It’s not often I get to hit the shops without an entourage.
Oh my Beloved avoids the shopping centres like the dog avoids a bath- so it’s a rare event to have him along on the excursion- it’s usually just me and the kids.
So when I do get to escape, even for a quick trip to the supermarket for some essentials, it’s a blessing. And usually quite enlightening.
I’m an observer of people, you see, and there is plenty of fodder at the food stores!
Take the other day, for example.
I was standing in line at the checkout with my ‘handful of groceries’ (an old joke of my mother’s, because in fact anything more than one item is actually over the aforementioned handful) when I can’t help but overhear what’s happening with the people in front of me. So did the rest of the queue. Sadly for us, we couldn’t quite see what was going on, but anyone with a long-haired child could guess...
It’s obviously a mother and daughter tag team, and it’s also obvious that the mother has just about had enough ‘quality time’ with the daughter for one outing.
The one-sided conversation goes something like this, the following all coming from the mum (and I bet you’ve experienced a similar scenario). I have to say, the mother in question did a stand-up job of positive parenting- up to a point:
“Oh Darling, don’t do that with your hair, please.”
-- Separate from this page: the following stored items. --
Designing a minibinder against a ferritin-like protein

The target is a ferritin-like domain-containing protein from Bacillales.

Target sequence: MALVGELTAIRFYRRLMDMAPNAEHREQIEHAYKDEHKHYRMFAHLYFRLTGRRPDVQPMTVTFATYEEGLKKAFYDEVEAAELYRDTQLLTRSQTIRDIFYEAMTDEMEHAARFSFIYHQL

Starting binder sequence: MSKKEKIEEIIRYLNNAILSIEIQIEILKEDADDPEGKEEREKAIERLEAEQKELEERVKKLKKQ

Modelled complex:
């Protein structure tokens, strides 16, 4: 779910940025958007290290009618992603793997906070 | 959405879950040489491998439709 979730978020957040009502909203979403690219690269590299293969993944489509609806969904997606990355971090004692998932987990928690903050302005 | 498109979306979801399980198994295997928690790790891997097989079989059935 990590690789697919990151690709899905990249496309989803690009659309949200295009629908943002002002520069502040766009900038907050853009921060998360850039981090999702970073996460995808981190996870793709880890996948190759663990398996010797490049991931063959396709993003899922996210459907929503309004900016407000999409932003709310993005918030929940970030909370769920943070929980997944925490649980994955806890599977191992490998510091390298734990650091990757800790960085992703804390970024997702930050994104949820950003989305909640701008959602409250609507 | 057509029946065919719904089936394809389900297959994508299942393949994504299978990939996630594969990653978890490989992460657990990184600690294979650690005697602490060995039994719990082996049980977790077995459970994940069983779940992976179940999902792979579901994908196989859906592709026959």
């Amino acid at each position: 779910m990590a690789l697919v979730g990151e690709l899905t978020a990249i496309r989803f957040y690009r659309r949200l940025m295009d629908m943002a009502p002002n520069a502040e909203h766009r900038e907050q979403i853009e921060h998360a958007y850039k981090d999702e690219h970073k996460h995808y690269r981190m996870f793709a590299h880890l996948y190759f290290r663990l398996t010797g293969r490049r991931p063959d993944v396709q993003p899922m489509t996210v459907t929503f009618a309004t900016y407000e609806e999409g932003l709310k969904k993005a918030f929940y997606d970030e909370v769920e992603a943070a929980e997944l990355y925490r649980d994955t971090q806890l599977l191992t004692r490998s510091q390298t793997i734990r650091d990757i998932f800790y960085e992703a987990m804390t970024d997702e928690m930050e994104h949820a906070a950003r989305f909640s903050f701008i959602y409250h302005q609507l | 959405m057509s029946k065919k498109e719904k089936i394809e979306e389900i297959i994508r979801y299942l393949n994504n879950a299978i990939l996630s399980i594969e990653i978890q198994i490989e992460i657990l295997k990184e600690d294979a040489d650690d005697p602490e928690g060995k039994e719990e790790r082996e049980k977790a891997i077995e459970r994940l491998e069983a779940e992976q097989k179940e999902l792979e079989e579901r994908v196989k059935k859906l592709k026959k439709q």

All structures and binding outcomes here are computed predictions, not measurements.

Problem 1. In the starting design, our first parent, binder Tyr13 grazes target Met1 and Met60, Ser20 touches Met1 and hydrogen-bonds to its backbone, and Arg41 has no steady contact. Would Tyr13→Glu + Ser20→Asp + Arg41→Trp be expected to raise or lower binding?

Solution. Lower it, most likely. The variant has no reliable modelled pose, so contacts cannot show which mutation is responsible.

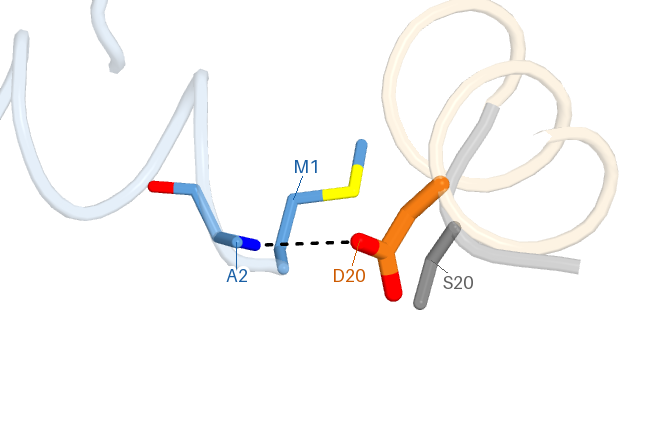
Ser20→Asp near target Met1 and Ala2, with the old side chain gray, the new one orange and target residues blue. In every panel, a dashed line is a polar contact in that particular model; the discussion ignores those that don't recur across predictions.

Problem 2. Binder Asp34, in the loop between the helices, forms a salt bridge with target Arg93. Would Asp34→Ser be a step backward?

“No, please Darling, don’t do that with your hair.”
“Honey, I said don’t do that.”
“I mean it, please don’t do that, it’s annoying.”
“Leave your hair alone Darling.”
“I said, leave your hair alone!”
“Leave it alone now or I’m going to get cranky.”
“Alright, I’m really getting cranky now- stop doing that to your hair!’
“I mean it, don’t do that to your hair!’
“Alright, that’s it! As soon as we get home, I’m cutting all your hair off !!”
Now, for the rest of us in line, it was all too familiar despite it being a tad dramatic, and especially for those of us who had managed to make it to the shops without our own little darlings in hand, it was more than a little amusing and a whole lot refreshing to not be the one delivering the diatribe in front of a captive audience for a change.
So who knows whether the “darling” in question did indeed get the impromptu haircut as threatened. What I do know is that I came home with my handful of groceries, gathered up my two kids in a bear hug and ruffled the living daylights out of their mop tops.
And revelled in the fact that I got to go out without them.